As I was allocated two tickets in mid-April, I found that the only way for me to attend the event was to travel with a coach travel company on a battlefield tour, and consequently travelled with Leger Holidays, who provided a very good package. We were based in Lille, and as well as taking all those who had tickets for the Centenary Service to Thiepval, we were also given a truncated tour of the Somme Battlefield the day before the Service and day after. The battlefield guide was Marc Hope, a retired serviceman, and was very knowledgeable and imparted it very well. He’d even heard of my Gt. Gt. Uncle, Robert William Thacker, who was the oldest serving British Tommie in the First World War, and that did surprise me!
On the day of the Service, as we were based in Lille and had to be processed through French and British security near Albert at 7.30 in the morning, we were all given a wake-up call at 4.30, and most of our party were fighting sleep the rest of the day.
The service was held in the presence of the following dignitaries:
Prince of Wales and Duchess of Cornwall, Duke and Duchess of Cambridge, Prince Henry of Wales, Duke and Duchess of Gloucester, Michael D Higgins, President of Ireland, M. Manuel Valls, Prime Minister of the French Republic, David Cameron, Prime Minister of Great Britain and Northern Ireland, and Horst Kohler, Former President of the Federal Republic of Germany.
Most of the people who attended the service found it rather moving, and although the seating was far from satisfactory (the seating was placed on duck-boards facing up-hill and the only way of seeing what was happening was too stand-up and obscure the view for people behind you) the proceedings were shown on large screens around the whole area.
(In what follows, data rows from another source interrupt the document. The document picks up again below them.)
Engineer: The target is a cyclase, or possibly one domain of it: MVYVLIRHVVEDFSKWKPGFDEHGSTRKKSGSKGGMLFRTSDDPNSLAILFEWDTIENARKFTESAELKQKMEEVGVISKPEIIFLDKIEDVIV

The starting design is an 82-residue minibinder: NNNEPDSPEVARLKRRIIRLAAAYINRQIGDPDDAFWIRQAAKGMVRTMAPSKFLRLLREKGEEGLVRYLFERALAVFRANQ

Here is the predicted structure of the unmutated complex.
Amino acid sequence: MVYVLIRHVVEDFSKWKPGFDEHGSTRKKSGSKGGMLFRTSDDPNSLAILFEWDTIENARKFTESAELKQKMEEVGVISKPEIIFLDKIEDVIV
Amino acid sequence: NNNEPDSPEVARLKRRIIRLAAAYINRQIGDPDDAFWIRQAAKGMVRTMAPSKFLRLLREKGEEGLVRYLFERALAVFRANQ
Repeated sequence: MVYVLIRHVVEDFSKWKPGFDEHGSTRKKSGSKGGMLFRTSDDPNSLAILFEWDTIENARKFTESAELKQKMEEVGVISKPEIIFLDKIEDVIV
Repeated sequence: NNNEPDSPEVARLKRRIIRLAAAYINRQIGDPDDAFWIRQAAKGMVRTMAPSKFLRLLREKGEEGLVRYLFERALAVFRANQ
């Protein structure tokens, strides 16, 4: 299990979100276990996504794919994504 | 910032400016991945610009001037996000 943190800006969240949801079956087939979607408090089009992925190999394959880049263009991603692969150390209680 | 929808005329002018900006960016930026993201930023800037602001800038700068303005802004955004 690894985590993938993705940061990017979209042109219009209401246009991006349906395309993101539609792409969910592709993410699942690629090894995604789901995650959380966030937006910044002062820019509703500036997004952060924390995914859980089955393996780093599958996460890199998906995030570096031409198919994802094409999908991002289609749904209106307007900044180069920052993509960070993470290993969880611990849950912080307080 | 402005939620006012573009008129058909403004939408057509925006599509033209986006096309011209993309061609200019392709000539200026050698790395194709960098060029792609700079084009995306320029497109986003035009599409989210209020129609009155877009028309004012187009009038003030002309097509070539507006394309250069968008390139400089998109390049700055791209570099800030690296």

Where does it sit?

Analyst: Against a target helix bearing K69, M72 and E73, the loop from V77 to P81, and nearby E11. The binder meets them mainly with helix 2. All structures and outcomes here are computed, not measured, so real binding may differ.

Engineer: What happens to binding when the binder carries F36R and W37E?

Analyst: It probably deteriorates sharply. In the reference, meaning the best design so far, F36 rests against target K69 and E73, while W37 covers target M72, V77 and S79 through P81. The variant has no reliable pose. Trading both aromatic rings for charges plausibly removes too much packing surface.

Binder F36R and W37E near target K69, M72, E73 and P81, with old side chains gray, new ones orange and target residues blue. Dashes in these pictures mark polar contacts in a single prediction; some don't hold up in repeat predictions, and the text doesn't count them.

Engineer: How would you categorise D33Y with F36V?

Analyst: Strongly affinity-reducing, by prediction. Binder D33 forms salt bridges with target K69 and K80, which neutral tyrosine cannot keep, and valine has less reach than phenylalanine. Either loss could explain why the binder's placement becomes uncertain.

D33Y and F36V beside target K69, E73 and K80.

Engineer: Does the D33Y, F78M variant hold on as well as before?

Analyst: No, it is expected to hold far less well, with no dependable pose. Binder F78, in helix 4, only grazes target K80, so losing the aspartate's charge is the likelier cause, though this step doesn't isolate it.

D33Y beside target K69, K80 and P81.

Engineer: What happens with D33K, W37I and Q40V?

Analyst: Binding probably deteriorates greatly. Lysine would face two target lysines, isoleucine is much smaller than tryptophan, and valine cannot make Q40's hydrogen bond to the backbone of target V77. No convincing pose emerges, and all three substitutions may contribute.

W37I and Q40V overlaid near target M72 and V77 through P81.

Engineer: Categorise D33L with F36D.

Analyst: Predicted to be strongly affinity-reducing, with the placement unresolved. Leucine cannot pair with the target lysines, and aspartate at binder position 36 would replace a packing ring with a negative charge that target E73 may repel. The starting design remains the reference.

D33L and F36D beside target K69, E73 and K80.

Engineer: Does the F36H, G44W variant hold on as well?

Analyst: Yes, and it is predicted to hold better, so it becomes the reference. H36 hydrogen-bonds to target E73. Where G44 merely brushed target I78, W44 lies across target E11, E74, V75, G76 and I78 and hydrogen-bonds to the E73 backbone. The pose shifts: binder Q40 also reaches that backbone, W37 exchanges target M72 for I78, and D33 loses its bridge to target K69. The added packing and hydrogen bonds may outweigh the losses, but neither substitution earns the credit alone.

Also, on the tour were some local people from the Dickleburgh branch of the RBL who I’d never met before. They were John Roberts from Long Stratton, and the Rev. Norman Steer and Rosemary, his wife from Starston, and as I as by myself, they invited me to team up with them, for which I was extremely grateful. After the service we were allowed to place wreaths on the Cross of Sacrifice at the front of the Memorial. However, there was a bit of a melee in front of the Cross, as over a hundred people tried to place their wreaths, but the RBL group and myself managed to lay our wreaths. Mine was from our branch of the RNA, and I was very proud and moved when placing it at the foot of the Cross of Sacrifice.
Whist having some refreshments after the event, I got into conversation with another male guest, who was wearing three sets of medals. One set was his own, and the other two, which weren’t his. One set had a Military Cross and the other a Military Medal, and on scrutinising them I noticed that the guest was wearing a Special Operations tie. When I asked him if he knew our Stuart Fidler, he said that he did, had been his CO, and that his name was Phil Jones. Is that true, Stuart?
As said above, I was allocated two tickets, and had intended that Eileen, my wife, should accompany me to the event as she always looked forward to such events, especially looking around graveyards, but, with regret, she was unable to do so, because of her circumstances, and I did miss her not being by my side. However, the trip was still worthwhile, and I will attend another such event given the opportunity.